Verstehe ich Sie richtig, dass wenn ich noch im Dezember in einem EU Mitgliedsstaat mit DBA mich wohnhaft melde und dort wohne und dies meinem Arbeitgeber noch rechtzeitig mitteile, dass dann die Abfindung nicht mehr in Deutschland besteuert wird, sondern in dem jeweiligen Land? Oder müsste ich dort bspw. erst 6 Monate wohnen damit die Steuer nur dort anfällt?
Wie ich auch aus Ihrer Antwort verstehe, gibt es kein Land, in dem ich die Steuern auf meine Abfindung vermeiden kann, aber es gibt ein Gesetz (BFH, Urteil vom 10.06.2015, Az. IR 79/13, Abruf-Nr. 179869; BMF , Schreiben vom 31.03.2016, Az. IV B 2 - S 1304/09/10004, Abruf-Nr. 185963), die besagt, dass einige Länder wie die Niederlande, in denen keine Steuern auf die Abfindung gezahlt werden sollten, verstehe ich richtig?

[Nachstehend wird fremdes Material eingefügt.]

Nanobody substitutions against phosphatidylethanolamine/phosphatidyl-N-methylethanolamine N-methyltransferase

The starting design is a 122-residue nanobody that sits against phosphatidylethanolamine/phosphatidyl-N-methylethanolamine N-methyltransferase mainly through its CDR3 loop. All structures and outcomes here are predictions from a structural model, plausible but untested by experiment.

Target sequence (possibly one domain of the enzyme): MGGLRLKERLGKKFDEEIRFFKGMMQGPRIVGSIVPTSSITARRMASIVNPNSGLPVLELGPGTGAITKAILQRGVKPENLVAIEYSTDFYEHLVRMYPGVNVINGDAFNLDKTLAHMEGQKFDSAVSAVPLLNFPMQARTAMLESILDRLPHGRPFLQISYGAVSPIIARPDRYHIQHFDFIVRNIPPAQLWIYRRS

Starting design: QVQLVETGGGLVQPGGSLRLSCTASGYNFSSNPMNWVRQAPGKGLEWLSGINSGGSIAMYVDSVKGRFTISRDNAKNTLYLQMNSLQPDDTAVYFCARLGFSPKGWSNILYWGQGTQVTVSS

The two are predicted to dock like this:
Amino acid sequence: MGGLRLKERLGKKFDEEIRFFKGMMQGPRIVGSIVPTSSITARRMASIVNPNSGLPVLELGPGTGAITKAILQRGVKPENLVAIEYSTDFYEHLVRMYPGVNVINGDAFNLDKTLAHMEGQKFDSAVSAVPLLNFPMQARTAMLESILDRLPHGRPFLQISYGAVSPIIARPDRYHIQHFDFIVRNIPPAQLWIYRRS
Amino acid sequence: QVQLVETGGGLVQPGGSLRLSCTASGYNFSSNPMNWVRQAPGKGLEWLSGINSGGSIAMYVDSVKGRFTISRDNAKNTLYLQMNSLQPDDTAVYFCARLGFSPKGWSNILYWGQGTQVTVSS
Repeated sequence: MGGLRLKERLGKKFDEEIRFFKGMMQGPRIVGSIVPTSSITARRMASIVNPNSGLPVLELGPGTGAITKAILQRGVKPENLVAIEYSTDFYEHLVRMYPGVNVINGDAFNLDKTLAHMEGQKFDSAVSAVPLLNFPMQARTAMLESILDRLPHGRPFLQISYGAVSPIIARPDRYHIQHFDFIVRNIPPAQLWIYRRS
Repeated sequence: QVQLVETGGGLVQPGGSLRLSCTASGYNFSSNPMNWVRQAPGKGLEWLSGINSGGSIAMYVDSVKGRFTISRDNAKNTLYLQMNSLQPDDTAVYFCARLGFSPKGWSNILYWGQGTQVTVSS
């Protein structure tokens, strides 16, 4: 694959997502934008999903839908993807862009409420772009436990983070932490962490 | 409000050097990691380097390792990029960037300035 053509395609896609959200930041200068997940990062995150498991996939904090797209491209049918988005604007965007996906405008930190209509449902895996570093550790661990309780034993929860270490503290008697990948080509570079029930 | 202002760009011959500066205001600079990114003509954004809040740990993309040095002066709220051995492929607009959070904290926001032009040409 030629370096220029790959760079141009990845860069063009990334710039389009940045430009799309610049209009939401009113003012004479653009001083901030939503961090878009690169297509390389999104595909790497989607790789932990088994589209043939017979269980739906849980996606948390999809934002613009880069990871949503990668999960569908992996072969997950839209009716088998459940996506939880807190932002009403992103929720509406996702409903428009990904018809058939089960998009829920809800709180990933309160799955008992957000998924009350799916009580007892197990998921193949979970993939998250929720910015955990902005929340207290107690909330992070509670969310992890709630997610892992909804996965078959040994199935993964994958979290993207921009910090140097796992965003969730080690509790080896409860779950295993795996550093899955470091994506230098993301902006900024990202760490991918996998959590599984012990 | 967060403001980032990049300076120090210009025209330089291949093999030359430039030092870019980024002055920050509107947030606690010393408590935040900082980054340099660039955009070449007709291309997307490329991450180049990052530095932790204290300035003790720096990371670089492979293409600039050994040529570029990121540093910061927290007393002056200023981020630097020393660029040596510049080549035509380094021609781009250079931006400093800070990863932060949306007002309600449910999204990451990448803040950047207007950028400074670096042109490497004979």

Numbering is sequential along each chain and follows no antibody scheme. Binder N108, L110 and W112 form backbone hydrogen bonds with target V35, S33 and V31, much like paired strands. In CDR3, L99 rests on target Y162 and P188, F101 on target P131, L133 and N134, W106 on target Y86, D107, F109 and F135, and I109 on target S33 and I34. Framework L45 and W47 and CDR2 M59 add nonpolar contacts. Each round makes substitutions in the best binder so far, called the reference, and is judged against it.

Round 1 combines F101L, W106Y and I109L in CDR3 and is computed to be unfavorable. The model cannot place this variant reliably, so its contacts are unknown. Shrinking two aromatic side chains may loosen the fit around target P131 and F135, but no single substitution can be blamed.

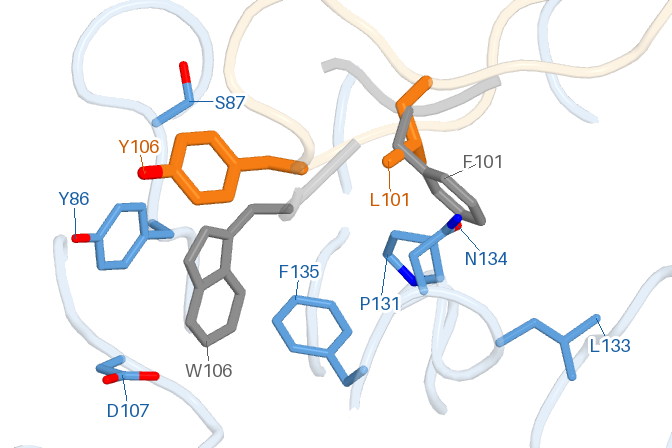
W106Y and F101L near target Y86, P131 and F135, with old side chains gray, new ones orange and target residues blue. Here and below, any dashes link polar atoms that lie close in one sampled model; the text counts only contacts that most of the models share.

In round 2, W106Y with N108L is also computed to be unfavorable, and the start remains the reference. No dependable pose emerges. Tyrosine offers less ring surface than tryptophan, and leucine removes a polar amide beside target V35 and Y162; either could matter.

Vielen Dank und viele Grüße
Es stellt sich die Frage, ob bei einer Ummeldung im Jahr 2021 die Finanzverwaltung bzw. der Arbeitgeber bereits von einem dauerhaften Aufenthalt im Ausland ausgeht.
Zumindest der Arbeitgeber wird vorsichtshalber die Abfindung nach den ihm vorliegenden Daten abwickeln und die Einkommensteuer zunächst einmal abführen.
Es wäre Ihre Sache, diesen unter Hinweis auf die zitiere Rechtsprechung davon abzuhalten, wenn Sie die entsprechenden Voraussetzungen geschaffen haben.